▶ _Work required_: For every line below, output the text exactly and leave out images.

▶ _Collected data entries_:
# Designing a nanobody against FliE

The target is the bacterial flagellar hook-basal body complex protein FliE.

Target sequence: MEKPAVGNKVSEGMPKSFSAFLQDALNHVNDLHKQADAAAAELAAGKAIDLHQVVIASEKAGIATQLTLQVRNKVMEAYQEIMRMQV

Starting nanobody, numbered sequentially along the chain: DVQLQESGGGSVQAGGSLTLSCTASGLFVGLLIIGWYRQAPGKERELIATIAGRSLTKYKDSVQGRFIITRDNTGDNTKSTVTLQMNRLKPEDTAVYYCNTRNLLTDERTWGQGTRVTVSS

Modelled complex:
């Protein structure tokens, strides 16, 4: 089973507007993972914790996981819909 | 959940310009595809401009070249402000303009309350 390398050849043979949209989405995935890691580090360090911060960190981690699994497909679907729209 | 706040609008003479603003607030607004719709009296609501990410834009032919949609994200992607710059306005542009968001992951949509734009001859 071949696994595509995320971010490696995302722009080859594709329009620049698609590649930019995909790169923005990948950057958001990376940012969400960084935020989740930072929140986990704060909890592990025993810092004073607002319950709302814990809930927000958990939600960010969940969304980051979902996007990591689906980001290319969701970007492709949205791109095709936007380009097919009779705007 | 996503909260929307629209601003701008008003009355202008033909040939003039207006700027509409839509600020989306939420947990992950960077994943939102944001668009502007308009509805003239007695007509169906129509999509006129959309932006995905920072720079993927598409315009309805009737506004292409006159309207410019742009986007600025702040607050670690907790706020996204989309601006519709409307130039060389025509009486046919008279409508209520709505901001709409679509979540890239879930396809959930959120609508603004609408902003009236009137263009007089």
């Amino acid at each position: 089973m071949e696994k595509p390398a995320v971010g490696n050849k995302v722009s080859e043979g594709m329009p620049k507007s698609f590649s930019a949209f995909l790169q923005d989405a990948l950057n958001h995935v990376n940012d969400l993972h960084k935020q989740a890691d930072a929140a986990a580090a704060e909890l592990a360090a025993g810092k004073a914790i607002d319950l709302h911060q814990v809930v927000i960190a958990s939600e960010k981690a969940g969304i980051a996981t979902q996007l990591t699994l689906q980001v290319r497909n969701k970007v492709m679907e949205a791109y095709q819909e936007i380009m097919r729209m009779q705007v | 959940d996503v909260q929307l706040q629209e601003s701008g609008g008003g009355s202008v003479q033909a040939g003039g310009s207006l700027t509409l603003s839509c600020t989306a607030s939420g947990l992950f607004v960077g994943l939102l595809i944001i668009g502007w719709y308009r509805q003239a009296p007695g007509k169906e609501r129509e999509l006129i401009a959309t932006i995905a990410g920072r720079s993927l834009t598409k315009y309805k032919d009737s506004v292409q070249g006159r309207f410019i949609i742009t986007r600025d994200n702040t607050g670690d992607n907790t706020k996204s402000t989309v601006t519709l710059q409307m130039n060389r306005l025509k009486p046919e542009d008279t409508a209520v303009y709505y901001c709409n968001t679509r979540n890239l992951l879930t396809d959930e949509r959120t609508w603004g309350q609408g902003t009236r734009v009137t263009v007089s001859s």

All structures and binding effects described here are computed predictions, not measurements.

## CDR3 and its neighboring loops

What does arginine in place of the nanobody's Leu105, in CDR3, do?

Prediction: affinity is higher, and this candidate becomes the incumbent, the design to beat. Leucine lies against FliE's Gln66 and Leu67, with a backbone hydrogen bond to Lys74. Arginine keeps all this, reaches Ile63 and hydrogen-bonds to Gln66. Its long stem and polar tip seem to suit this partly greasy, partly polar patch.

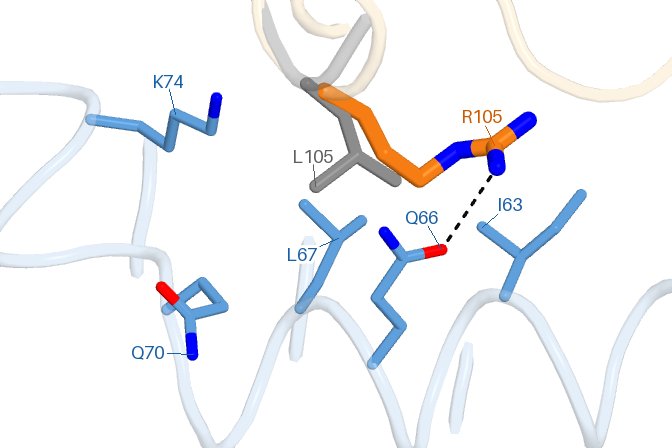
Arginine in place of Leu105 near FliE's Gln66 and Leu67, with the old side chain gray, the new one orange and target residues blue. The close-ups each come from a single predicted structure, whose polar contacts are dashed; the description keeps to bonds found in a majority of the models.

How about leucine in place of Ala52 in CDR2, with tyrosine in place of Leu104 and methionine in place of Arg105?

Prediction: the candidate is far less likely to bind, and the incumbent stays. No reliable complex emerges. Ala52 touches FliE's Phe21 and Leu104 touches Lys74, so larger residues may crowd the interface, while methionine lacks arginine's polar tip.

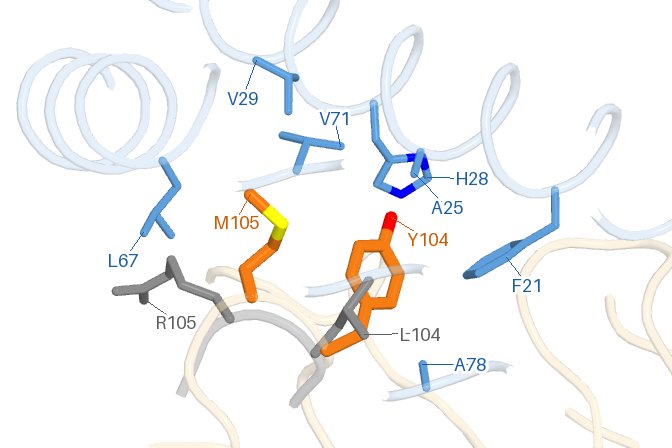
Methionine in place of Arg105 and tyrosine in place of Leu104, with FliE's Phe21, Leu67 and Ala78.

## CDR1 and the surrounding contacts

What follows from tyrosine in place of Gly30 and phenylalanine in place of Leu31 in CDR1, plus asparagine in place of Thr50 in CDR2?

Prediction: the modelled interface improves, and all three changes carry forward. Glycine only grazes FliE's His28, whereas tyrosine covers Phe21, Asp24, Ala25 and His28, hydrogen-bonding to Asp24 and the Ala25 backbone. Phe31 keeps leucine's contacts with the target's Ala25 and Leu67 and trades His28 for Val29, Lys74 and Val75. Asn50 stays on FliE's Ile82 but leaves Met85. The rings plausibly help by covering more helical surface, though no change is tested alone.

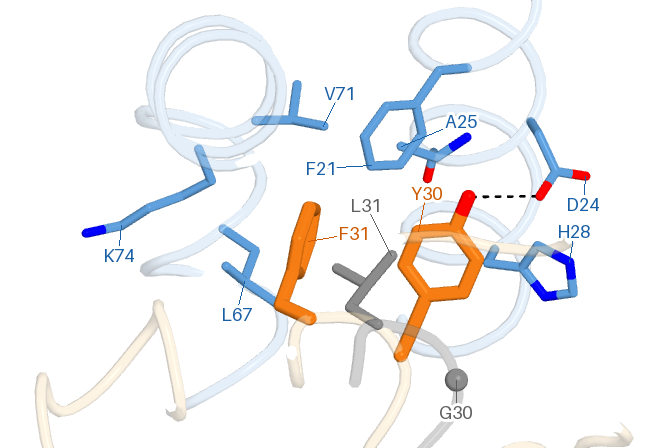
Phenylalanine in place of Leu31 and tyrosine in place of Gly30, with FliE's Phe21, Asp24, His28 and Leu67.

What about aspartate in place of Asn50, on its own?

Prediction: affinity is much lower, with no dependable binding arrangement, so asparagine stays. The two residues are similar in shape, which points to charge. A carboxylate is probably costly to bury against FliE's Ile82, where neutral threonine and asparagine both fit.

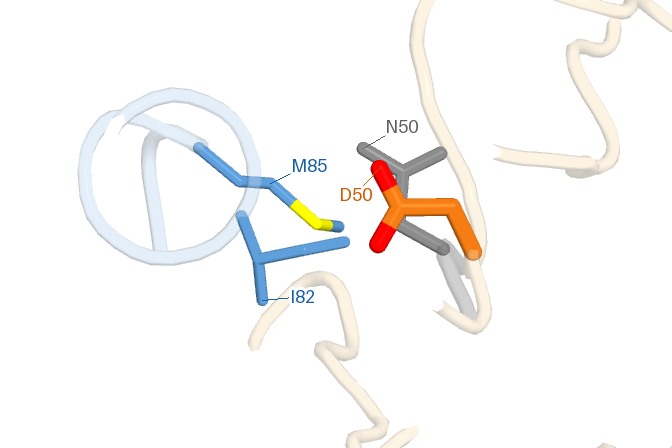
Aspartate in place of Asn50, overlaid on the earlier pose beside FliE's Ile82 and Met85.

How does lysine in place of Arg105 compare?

▶ _Exercise response_:
# Designing a nanobody against FliE

The target is the bacterial flagellar hook-basal body complex protein FliE.

Target sequence: MEKPAVGNKVSEGMPKSFSAFLQDALNHVNDLHKQADAAAAELAAGKAIDLHQVVIASEKAGIATQLTLQVRNKVMEAYQEIMRMQV

Starting nanobody, numbered sequentially along the chain: DVQLQESGGGSVQAGGSLTLSCTASGLFVGLLIIGWYRQAPGKERELIATIAGRSLTKYKDSVQGRFIITRDNTGDNTKSTVTLQMNRLKPEDTAVYYCNTRNLLTDERTWGQGTRVTVSS

Modelled complex:
């Protein structure tokens, strides 16, 4: 089973507007993972914790996981819909 | 959940310009595809401009070249402000303009309350 390398050849043979949209989405995935890691580090360090911060960190981690699994497909679907729209 | 706040609008003479603003607030607004719709009296609501990410834009032919949609994200992607710059306005542009968001992951949509734009001859 071949696994595509995320971010490696995302722009080859594709329009620049698609590649930019995909790169923005990948950057958001990376940012969400960084935020989740930072929140986990704060909890592990025993810092004073607002319950709302814990809930927000958990939600960010969940969304980051979902996007990591689906980001290319969701970007492709949205791109095709936007380009097919009779705007 | 996503909260929307629209601003701008008003009355202008033909040939003039207006700027509409839509600020989306939420947990992950960077994943939102944001668009502007308009509805003239007695007509169906129509999509006129959309932006995905920072720079993927598409315009309805009737506004292409006159309207410019742009986007600025702040607050670690907790706020996204989309601006519709409307130039060389025509009486046919008279409508209520709505901001709409679509979540890239879930396809959930959120609508603004609408902003009236009137263009007089």
């Amino acid at each position: 089973m071949e696994k595509p390398a995320v971010g490696n050849k995302v722009s080859e043979g594709m329009p620049k507007s698609f590649s930019a949209f995909l790169q923005d989405a990948l950057n958001h995935v990376n940012d969400l993972h960084k935020q989740a890691d930072a929140a986990a580090a704060e909890l592990a360090a025993g810092k004073a914790i607002d319950l709302h911060q814990v809930v927000i960190a958990s939600e960010k981690a969940g969304i980051a996981t979902q996007l990591t699994l689906q980001v290319r497909n969701k970007v492709m679907e949205a791109y095709q819909e936007i380009m097919r729209m009779q705007v | 959940d996503v909260q929307l706040q629209e601003s701008g609008g008003g009355s202008v003479q033909a040939g003039g310009s207006l700027t509409l603003s839509c600020t989306a607030s939420g947990l992950f607004v960077g994943l939102l595809i944001i668009g502007w719709y308009r509805q003239a009296p007695g007509k169906e609501r129509e999509l006129i401009a959309t932006i995905a990410g920072r720079s993927l834009t598409k315009y309805k032919d009737s506004v292409q070249g006159r309207f410019i949609i742009t986007r600025d994200n702040t607050g670690d992607n907790t706020k996204s402000t989309v601006t519709l710059q409307m130039n060389r306005l025509k009486p046919e542009d008279t409508a209520v303009y709505y901001c709409n968001t679509r979540n890239l992951l879930t396809d959930e949509r959120t609508w603004g309350q609408g902003t009236r734009v009137t263009v007089s001859s």

All structures and binding effects described here are computed predictions, not measurements.

## CDR3 and its neighboring loops

What does arginine in place of the nanobody's Leu105, in CDR3, do?

Prediction: affinity is higher, and this candidate becomes the incumbent, the design to beat. Leucine lies against FliE's Gln66 and Leu67, with a backbone hydrogen bond to Lys74. Arginine keeps all this, reaches Ile63 and hydrogen-bonds to Gln66. Its long stem and polar tip seem to suit this partly greasy, partly polar patch.

Arginine in place of Leu105 near FliE's Gln66 and Leu67, with the old side chain gray, the new one orange and target residues blue. The close-ups each come from a single predicted structure, whose polar contacts are dashed; the description keeps to bonds found in a majority of the models.

How about leucine in place of Ala52 in CDR2, with tyrosine in place of Leu104 and methionine in place of Arg105?

Prediction: the candidate is far less likely to bind, and the incumbent stays. No reliable complex emerges. Ala52 touches FliE's Phe21 and Leu104 touches Lys74, so larger residues may crowd the interface, while methionine lacks arginine's polar tip.

Methionine in place of Arg105 and tyrosine in place of Leu104, with FliE's Phe21, Leu67 and Ala78.

## CDR1 and the surrounding contacts

What follows from tyrosine in place of Gly30 and phenylalanine in place of Leu31 in CDR1, plus asparagine in place of Thr50 in CDR2?

Prediction: the modelled interface improves, and all three changes carry forward. Glycine only grazes FliE's His28, whereas tyrosine covers Phe21, Asp24, Ala25 and His28, hydrogen-bonding to Asp24 and the Ala25 backbone. Phe31 keeps leucine's contacts with the target's Ala25 and Leu67 and trades His28 for Val29, Lys74 and Val75. Asn50 stays on FliE's Ile82 but leaves Met85. The rings plausibly help by covering more helical surface, though no change is tested alone.

Phenylalanine in place of Leu31 and tyrosine in place of Gly30, with FliE's Phe21, Asp24, His28 and Leu67.

What about aspartate in place of Asn50, on its own?

Prediction: affinity is much lower, with no dependable binding arrangement, so asparagine stays. The two residues are similar in shape, which points to charge. A carboxylate is probably costly to bury against FliE's Ile82, where neutral threonine and asparagine both fit.

Aspartate in place of Asn50, overlaid on the earlier pose beside FliE's Ile82 and Met85.

How does lysine in place of Arg105 compare?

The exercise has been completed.